| EXERCISE PROMPT |
Where does the string "What" appear in the records? Copy every line that contains it.
(Beginning of DATA FOR ANALYSIS)
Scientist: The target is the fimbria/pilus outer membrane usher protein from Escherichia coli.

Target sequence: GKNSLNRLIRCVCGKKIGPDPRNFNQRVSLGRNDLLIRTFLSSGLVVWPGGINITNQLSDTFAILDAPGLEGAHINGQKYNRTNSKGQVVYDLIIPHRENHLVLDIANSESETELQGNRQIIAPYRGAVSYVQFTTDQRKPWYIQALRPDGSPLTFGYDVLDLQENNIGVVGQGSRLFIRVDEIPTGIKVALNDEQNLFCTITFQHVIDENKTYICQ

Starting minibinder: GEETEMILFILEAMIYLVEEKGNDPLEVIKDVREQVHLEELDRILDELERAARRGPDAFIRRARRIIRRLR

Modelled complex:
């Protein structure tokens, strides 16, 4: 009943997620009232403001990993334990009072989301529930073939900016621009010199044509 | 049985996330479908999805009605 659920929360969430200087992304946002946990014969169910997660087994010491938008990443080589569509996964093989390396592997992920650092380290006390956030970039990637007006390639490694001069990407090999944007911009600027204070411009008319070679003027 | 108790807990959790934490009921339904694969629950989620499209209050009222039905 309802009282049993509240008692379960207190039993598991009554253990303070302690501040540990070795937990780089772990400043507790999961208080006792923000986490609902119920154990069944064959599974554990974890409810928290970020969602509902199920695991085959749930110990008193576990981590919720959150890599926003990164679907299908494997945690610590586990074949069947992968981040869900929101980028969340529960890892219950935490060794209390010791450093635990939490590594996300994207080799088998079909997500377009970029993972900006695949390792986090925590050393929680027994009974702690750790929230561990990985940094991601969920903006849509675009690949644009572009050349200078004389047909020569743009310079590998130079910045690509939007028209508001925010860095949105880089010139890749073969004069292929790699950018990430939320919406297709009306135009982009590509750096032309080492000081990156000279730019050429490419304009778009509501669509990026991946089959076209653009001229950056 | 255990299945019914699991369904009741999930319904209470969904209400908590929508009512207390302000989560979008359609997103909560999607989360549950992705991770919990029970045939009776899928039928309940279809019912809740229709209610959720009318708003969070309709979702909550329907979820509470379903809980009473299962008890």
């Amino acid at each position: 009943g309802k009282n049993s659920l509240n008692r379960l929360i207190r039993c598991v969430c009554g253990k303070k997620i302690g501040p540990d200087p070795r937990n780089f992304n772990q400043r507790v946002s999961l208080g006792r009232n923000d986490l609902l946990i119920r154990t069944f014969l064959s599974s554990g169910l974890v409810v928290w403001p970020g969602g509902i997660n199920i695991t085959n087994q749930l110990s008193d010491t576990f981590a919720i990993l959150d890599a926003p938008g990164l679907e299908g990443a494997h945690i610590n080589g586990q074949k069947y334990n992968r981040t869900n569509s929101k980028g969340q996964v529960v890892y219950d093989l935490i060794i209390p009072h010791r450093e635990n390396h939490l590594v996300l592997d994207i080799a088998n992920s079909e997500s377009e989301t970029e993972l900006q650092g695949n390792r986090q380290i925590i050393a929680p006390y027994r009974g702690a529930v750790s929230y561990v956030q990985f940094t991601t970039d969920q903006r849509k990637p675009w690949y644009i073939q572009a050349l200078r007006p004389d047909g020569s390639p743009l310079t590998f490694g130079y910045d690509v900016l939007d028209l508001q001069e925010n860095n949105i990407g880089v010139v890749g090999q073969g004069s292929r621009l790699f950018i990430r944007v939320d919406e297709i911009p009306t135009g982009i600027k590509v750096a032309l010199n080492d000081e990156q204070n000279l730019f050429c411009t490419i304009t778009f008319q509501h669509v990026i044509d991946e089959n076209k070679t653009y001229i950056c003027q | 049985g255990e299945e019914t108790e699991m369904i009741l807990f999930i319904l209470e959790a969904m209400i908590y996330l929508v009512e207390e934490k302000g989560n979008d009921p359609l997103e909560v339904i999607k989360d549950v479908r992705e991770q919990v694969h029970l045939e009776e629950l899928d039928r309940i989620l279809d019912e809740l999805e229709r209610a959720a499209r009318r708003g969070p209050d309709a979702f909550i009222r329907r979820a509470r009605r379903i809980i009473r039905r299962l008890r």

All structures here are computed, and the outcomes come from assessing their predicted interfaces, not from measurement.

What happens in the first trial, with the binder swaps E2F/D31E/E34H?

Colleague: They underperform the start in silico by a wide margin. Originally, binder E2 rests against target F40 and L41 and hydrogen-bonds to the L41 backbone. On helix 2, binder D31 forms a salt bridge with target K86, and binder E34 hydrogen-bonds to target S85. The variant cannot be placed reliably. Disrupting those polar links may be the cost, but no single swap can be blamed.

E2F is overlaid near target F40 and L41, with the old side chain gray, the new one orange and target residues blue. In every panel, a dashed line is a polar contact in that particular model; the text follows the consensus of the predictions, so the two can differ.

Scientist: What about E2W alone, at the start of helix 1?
(End of DATA FOR ANALYSIS)
| YOUR RESPONSE |
What happens in the first trial, with the binder swaps E2F/D31E/E34H?
Scientist: What about E2W alone, at the start of helix 1?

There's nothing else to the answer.